### What the task asks:
Where the string "blue" occurs in the material below, report the whole line.
[[ Record set, beginning ]]
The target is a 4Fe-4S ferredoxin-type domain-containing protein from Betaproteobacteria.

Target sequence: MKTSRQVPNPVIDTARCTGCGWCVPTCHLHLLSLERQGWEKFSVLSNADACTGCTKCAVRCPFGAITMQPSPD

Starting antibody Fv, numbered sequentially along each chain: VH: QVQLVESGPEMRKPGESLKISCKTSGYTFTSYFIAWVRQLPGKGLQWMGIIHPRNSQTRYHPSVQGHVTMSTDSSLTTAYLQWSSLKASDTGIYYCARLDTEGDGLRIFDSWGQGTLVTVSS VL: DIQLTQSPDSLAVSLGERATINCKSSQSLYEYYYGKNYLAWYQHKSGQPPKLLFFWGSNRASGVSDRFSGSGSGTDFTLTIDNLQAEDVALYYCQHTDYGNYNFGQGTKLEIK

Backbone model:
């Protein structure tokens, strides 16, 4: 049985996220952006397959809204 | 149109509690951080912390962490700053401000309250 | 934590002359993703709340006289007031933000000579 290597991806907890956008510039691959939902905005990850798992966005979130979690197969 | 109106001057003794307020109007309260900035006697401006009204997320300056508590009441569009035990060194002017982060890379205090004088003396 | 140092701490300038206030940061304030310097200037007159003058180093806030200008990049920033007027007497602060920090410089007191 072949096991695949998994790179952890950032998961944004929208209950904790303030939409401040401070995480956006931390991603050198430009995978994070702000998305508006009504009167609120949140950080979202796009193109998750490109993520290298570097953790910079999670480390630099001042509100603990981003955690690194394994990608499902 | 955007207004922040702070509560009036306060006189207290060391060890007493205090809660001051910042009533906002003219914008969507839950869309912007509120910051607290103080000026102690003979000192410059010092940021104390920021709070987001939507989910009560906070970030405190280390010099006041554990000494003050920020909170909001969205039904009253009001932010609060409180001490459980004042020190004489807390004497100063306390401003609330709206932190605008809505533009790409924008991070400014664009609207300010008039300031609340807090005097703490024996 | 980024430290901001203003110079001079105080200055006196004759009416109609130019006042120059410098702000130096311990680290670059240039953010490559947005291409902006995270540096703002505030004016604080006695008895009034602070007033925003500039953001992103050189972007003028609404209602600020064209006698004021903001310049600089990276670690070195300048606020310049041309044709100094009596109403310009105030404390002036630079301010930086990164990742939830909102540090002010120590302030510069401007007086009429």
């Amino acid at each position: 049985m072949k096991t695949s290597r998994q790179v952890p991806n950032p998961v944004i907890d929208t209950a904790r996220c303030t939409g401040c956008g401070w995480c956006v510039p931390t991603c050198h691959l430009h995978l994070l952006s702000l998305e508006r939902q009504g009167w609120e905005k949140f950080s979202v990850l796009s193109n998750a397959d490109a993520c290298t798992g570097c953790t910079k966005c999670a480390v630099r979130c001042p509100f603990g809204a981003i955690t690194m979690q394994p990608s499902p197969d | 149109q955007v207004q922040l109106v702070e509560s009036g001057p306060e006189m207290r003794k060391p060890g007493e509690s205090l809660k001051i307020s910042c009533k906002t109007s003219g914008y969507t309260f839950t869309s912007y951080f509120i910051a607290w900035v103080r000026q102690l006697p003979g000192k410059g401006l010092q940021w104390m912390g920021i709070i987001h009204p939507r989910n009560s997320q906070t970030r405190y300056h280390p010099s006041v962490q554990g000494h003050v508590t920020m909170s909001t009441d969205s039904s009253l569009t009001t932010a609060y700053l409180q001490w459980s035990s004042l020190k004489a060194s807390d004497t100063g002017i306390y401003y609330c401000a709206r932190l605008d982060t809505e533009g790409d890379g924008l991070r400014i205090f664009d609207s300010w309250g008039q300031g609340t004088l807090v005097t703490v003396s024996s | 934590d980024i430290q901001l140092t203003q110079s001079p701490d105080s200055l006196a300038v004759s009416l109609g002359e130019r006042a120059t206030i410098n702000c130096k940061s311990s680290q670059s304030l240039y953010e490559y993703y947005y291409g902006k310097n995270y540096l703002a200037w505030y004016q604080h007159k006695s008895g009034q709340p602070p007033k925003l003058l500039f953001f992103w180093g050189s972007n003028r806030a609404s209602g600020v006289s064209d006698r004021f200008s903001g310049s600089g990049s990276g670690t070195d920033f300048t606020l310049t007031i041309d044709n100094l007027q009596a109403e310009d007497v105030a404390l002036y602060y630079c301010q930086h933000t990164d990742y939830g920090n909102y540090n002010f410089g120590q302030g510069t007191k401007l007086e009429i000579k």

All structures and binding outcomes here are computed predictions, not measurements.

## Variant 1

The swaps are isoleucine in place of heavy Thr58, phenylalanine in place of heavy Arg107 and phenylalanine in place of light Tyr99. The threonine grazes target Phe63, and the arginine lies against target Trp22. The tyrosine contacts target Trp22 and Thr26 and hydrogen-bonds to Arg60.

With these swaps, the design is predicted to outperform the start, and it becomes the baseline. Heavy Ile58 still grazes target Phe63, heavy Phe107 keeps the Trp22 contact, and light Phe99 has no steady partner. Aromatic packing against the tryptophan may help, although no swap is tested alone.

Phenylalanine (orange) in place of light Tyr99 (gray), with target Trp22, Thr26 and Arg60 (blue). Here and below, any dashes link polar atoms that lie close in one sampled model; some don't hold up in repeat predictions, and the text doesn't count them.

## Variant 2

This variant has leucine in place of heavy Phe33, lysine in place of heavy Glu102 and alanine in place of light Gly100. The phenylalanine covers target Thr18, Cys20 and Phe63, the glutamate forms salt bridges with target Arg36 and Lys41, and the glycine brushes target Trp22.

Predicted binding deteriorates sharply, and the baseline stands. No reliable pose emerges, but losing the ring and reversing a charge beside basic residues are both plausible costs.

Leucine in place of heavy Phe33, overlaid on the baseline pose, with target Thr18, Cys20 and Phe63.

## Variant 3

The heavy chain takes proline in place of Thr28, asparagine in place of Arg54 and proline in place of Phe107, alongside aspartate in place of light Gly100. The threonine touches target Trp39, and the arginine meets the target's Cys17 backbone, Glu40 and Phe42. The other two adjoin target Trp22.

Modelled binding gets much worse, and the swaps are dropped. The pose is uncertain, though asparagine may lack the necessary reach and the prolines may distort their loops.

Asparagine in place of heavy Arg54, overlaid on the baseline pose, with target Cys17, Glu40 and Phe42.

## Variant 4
[[ Record set, end ]]
[[ Record set, beginning ]]
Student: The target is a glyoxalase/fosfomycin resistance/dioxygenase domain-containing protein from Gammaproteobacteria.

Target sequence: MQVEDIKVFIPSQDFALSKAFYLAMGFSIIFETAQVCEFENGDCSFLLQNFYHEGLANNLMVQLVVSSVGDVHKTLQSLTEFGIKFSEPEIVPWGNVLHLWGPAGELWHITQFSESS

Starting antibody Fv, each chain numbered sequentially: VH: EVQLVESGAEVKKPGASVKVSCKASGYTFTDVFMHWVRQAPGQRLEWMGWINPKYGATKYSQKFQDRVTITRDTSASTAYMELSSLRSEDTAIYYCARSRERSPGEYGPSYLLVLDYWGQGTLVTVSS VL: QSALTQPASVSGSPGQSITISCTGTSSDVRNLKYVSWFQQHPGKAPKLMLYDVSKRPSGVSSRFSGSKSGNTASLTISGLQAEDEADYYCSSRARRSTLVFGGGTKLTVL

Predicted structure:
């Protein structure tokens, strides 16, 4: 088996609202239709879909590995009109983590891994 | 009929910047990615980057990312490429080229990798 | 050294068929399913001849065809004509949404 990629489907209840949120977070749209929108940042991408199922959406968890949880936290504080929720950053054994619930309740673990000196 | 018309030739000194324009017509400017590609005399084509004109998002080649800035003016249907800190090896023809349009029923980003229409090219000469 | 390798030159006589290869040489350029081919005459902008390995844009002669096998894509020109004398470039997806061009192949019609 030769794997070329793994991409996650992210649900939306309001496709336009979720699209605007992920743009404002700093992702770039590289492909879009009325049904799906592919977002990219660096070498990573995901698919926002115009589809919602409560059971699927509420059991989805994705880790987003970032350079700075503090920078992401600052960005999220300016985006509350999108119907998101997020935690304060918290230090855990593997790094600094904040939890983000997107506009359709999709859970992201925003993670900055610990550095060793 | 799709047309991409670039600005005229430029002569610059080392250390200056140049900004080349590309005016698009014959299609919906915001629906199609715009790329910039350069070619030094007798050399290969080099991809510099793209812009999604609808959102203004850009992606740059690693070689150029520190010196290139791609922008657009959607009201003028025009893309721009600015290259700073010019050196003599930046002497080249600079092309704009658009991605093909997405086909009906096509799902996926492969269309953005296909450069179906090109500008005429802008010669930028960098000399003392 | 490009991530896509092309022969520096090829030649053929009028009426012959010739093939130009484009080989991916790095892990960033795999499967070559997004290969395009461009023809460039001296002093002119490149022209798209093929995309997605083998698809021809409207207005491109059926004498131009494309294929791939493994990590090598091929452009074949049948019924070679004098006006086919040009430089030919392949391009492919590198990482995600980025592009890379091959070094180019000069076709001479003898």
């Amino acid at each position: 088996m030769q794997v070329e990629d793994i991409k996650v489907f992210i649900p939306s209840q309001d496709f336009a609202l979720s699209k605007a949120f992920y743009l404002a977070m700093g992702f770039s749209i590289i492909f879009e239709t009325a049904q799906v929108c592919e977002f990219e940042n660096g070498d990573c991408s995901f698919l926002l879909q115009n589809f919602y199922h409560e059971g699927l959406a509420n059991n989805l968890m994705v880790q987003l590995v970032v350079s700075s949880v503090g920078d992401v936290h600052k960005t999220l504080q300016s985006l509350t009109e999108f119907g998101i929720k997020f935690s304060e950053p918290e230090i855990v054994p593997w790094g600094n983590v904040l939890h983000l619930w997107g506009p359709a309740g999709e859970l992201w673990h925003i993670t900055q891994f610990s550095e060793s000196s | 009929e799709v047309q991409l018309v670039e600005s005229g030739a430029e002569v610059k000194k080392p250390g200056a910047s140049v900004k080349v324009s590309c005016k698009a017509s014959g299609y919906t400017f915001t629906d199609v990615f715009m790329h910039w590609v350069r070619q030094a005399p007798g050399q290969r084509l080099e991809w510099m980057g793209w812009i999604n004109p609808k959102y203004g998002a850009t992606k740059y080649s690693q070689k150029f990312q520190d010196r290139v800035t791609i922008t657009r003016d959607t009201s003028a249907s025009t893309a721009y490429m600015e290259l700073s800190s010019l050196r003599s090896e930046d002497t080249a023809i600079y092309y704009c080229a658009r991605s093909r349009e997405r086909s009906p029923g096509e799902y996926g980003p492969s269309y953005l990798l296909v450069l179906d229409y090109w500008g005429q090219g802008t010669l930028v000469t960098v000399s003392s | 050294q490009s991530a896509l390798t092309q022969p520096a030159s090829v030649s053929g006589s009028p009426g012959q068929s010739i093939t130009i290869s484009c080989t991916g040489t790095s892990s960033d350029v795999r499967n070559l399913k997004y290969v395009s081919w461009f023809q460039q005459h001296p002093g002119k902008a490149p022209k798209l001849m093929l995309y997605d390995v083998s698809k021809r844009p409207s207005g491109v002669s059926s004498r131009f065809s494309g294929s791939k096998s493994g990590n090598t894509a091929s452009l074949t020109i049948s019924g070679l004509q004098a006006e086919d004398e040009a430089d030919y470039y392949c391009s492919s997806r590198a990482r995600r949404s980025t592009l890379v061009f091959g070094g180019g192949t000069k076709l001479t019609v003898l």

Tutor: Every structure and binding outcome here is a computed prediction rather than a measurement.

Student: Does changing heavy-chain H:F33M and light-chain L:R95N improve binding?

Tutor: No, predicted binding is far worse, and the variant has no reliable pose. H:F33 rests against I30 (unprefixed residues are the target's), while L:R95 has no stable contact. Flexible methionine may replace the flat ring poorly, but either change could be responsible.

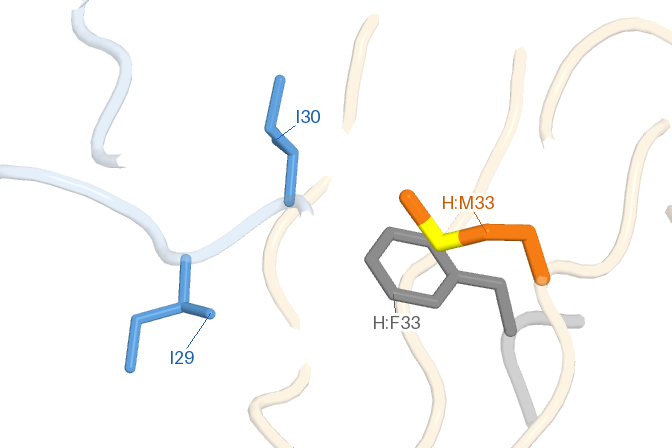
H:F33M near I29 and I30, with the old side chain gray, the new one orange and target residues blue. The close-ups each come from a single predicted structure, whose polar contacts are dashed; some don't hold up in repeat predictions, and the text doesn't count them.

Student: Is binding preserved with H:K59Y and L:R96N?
[[ Record set, end ]]
[[ Record set, beginning ]]
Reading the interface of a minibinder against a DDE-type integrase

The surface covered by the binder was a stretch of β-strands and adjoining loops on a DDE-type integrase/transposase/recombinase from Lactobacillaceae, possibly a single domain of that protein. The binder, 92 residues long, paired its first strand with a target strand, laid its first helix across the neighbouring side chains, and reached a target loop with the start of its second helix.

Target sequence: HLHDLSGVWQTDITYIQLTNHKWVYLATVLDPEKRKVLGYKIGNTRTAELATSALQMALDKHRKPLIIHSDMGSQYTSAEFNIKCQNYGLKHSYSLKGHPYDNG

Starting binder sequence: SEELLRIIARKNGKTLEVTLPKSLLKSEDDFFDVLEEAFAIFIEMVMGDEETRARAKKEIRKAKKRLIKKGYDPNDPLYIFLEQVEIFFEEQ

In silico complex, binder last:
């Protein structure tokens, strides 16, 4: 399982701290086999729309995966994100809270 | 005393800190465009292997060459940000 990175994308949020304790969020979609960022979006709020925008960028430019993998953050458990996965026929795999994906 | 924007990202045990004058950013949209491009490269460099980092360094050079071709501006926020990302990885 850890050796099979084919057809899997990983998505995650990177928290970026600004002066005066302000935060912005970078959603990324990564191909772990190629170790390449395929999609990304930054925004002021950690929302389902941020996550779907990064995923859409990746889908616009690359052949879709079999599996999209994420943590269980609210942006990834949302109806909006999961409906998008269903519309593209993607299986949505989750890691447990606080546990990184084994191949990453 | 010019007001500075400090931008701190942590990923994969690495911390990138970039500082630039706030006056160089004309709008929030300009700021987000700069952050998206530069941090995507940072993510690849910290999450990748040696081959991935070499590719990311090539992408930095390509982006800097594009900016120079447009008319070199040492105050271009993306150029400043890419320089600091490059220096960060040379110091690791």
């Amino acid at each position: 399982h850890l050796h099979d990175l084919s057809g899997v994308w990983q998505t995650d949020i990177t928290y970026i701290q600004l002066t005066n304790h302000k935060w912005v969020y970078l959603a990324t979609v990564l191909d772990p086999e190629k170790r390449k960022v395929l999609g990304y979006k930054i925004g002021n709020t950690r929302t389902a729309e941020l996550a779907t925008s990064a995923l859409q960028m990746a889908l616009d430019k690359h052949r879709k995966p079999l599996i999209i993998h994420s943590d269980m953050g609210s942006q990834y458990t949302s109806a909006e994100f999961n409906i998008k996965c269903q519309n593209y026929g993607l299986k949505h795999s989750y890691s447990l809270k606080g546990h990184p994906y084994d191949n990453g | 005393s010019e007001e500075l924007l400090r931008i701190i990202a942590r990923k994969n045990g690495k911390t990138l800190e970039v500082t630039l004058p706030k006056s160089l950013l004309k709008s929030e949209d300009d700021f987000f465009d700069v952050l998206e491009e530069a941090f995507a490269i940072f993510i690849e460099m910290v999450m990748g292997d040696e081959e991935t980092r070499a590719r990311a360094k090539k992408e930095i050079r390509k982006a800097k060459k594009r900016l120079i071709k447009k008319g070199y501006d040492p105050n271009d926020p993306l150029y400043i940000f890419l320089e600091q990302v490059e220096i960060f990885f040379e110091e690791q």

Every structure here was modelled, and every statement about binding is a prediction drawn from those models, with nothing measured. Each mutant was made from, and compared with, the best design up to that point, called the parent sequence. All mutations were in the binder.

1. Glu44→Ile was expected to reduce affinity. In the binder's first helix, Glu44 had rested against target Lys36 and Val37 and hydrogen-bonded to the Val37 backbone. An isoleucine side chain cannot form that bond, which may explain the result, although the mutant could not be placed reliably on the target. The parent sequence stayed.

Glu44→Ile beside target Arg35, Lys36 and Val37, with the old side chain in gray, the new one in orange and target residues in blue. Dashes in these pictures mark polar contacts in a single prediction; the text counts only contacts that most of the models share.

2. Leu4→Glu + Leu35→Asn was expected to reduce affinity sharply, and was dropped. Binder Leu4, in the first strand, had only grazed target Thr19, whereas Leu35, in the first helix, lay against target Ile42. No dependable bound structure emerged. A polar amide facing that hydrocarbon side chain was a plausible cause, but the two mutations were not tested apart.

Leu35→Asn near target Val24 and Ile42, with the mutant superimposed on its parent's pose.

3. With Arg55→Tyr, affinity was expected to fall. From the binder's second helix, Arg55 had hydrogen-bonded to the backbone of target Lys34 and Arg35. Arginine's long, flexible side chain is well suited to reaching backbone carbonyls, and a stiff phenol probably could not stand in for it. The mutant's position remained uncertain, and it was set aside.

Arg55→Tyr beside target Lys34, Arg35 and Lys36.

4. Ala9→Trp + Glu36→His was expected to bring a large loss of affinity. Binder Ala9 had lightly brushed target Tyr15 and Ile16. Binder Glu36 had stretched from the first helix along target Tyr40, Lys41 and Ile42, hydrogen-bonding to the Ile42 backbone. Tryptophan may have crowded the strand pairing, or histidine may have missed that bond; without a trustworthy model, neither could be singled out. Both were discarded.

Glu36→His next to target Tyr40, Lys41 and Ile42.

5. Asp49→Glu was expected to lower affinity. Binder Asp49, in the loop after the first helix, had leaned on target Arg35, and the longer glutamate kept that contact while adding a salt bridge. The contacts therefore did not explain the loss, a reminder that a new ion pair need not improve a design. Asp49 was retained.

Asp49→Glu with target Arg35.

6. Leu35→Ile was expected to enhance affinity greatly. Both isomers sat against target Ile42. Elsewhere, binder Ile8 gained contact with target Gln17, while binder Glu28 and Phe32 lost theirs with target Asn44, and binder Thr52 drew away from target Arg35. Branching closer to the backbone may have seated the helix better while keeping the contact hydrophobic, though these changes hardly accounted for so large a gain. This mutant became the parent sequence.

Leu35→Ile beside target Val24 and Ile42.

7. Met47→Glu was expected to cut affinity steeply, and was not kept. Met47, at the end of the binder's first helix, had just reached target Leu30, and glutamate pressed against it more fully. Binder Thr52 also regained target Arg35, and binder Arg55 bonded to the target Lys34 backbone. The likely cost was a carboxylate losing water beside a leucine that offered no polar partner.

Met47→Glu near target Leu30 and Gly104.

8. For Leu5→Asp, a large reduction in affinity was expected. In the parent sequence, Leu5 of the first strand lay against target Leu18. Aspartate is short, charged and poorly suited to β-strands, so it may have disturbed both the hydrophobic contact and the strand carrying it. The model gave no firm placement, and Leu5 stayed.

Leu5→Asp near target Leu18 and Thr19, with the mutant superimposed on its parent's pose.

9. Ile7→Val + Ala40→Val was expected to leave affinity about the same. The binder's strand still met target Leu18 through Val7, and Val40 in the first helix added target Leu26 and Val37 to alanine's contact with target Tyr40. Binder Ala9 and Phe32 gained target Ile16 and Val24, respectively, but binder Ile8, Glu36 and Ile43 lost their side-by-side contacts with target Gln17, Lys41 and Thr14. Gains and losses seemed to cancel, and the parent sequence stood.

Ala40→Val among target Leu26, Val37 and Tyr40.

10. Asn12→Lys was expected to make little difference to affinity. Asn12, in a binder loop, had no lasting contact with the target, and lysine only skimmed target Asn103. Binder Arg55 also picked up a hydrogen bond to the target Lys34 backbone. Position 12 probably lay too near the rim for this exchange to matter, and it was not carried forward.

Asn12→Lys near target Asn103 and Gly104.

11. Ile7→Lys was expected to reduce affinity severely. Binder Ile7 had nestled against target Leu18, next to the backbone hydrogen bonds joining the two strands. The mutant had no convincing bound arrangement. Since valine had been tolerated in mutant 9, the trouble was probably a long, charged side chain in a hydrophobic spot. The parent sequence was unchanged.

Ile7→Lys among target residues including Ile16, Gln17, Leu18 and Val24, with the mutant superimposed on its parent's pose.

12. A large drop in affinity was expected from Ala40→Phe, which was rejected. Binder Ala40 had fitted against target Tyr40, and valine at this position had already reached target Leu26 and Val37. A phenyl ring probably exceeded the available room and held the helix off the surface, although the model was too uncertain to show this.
[[ Record set, end ]]
### Reply:
Phenylalanine (orange) in place of light Tyr99 (gray), with target Trp22, Thr26 and Arg60 (blue). Here and below, any dashes link polar atoms that lie close in one sampled model; some don't hold up in repeat predictions, and the text doesn't count them.
H:F33M near I29 and I30, with the old side chain gray, the new one orange and target residues blue. The close-ups each come from a single predicted structure, whose polar contacts are dashed; some don't hold up in repeat predictions, and the text doesn't count them.
Glu44→Ile beside target Arg35, Lys36 and Val37, with the old side chain in gray, the new one in orange and target residues in blue. Dashes in these pictures mark polar contacts in a single prediction; the text counts only contacts that most of the models share.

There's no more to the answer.